There are some things you can do to decrease the odds of appliance related fires.
- Make sure you have a tip bracket installed to prevent unintended movement.
- Check to see that your breaker box has a dedicated 220V breaker for the range. Check the manufacturer’s website, or appliance manual, for proper amperage (typically 30-50 amp). If you have any doubts, call a licensed electrician.
- Check the electrical cord for wear, or fraying, and the outlet for loose mount, or broken housing.
- Check gas connections for visible wear. If you smell gas, turn off the nearest valve and call an appliance repair person. If gas cannot be turned off, call the fire department or you gas provider.

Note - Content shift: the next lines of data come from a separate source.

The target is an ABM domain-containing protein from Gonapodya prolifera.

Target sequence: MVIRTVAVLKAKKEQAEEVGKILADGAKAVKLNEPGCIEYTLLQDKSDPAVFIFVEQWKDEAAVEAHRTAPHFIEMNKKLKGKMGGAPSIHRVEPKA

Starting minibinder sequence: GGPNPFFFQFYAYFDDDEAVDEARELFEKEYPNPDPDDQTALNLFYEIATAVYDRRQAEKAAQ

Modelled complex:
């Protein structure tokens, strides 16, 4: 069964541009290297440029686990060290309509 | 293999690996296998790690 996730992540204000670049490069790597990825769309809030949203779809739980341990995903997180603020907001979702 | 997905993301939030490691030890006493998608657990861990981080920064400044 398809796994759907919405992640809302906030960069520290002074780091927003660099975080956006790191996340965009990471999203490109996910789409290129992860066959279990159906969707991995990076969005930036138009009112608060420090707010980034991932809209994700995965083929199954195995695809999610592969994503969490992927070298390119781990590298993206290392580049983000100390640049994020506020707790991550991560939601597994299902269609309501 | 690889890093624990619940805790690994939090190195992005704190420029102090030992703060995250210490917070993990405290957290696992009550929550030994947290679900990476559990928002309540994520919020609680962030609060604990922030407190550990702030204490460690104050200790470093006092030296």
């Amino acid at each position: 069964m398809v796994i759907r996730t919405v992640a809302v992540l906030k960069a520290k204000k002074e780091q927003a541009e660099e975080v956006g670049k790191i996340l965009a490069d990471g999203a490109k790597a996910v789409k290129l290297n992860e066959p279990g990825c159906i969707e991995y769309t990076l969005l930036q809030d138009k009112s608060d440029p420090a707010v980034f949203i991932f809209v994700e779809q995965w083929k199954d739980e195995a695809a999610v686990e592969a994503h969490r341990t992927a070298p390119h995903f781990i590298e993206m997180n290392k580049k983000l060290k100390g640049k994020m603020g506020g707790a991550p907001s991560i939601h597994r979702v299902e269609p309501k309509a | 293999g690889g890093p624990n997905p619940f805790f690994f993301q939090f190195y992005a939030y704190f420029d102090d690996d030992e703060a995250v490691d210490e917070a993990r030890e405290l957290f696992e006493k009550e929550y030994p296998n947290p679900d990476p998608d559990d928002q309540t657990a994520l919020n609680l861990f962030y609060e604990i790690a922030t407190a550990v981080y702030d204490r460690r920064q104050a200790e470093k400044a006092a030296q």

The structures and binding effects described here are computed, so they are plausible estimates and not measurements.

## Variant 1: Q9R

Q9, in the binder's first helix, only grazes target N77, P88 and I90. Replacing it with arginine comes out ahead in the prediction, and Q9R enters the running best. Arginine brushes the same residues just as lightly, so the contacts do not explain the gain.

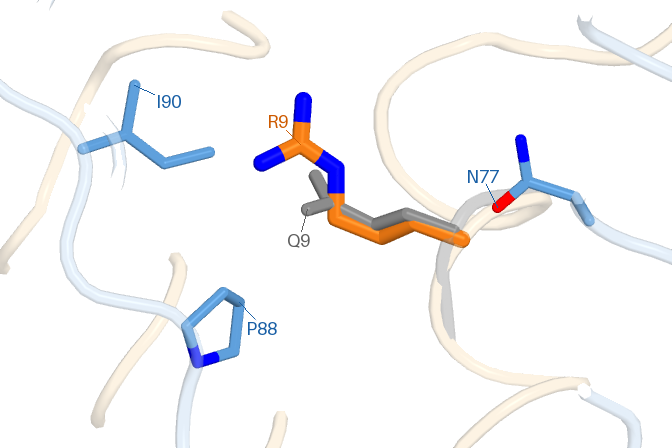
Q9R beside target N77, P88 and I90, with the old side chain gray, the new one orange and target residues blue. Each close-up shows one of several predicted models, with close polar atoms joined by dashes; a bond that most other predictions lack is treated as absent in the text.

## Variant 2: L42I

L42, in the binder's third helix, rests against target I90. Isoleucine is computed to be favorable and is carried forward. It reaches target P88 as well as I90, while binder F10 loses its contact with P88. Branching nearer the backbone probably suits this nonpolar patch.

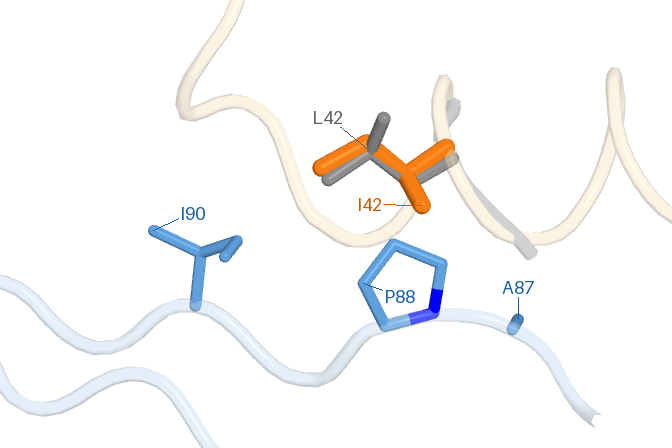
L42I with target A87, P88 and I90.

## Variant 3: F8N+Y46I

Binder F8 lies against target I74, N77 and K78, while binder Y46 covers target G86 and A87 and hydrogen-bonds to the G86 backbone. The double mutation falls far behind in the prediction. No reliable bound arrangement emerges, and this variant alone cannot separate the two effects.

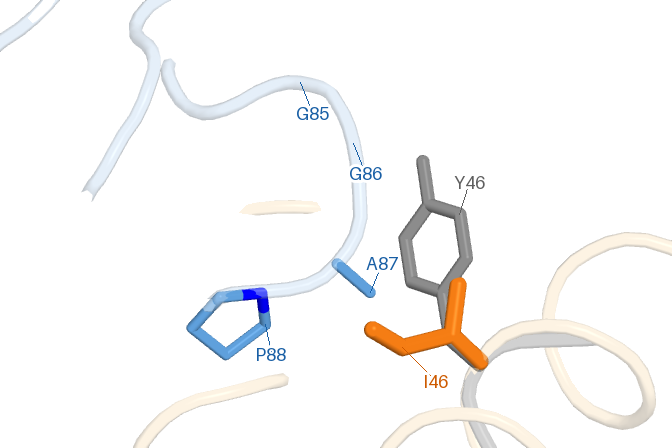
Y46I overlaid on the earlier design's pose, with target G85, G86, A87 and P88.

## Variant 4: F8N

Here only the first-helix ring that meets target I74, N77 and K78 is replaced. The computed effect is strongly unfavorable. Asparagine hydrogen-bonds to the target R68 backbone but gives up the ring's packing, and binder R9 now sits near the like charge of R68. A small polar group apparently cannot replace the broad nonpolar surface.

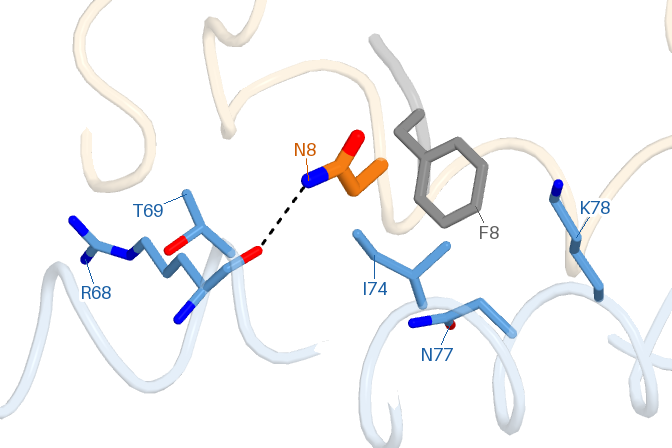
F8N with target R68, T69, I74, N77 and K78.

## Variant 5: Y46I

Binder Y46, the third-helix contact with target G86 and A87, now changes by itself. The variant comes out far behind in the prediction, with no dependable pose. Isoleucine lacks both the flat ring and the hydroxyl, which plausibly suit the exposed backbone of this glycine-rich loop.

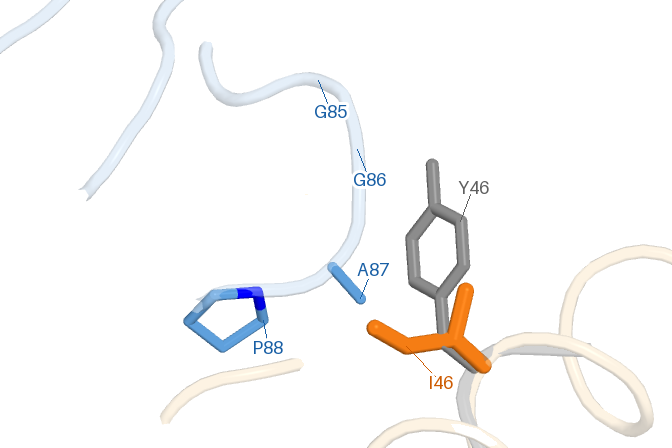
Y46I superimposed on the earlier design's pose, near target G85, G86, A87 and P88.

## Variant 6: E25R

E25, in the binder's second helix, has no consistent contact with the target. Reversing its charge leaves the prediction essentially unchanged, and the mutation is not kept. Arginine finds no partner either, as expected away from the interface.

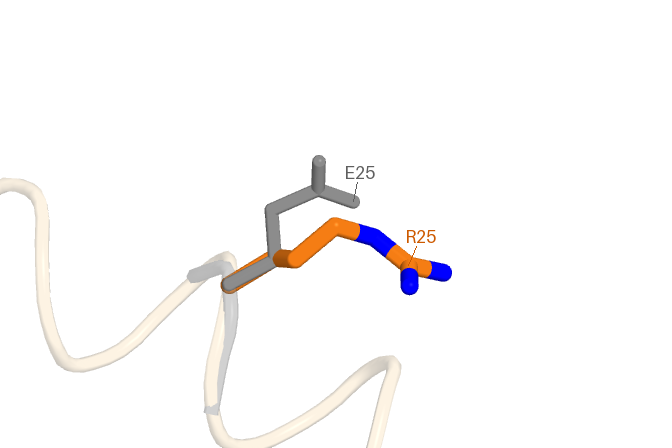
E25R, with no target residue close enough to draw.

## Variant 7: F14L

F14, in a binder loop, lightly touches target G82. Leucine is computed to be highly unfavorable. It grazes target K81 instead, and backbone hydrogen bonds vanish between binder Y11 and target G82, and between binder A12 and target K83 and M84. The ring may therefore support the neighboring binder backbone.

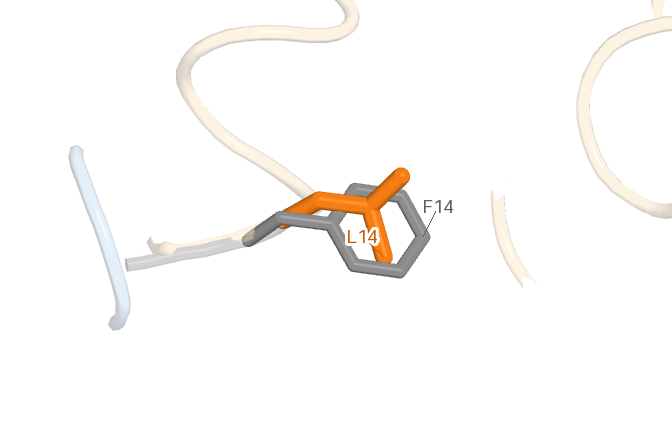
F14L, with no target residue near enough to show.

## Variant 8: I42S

- Clean grease from vent filter.
- Be certain that the hood for gas stoves, and others that are meant to vent outdoors, are properly vented to the outdoors. Venting in the attic is unacceptable.
- Hoods for gas stoves must be at least 30” above the burners.
- Clothes Dryers
- Clean vents and hoses regularly.
- Replace plastic hoses. They are fire hazards.
- Replace corrugated metal hoses that trap lint with smooth metal ducting. Dryer lint is highly flammable and can be explosive under the right conditions. Vent hose blockage is a leading cause of dryer fires.
- Make sure vents exit outside. Water filter lint traps are available. Many people swear by these devices, but they must be cleaned after every use to avoid bacterial growth.
- Microwave Ovens, Toaster Ovens, Toasters, Coffee Makers and Other Electrical Cooking Devices
- Keep these devices clean and unplugged when not in use.
- Run only when someone is present.
- Don’t operate while sleeping.
- Washing Machines
- Install an automatic water shut-off valve that will stop water flow at the source if leakage is detected.
Be certain that all 220V appliances have dedicated circuits in the breaker box. Each electric stove, oven, dryer, air conditioner or kiln needs its own 220V circuit breaker of the proper amperage. If there is not a labelled, 220V circuit breaker for each 220V appliance, call a licensed electrician.
Register each new appliance with the manufacturer so you will be notified of recalls.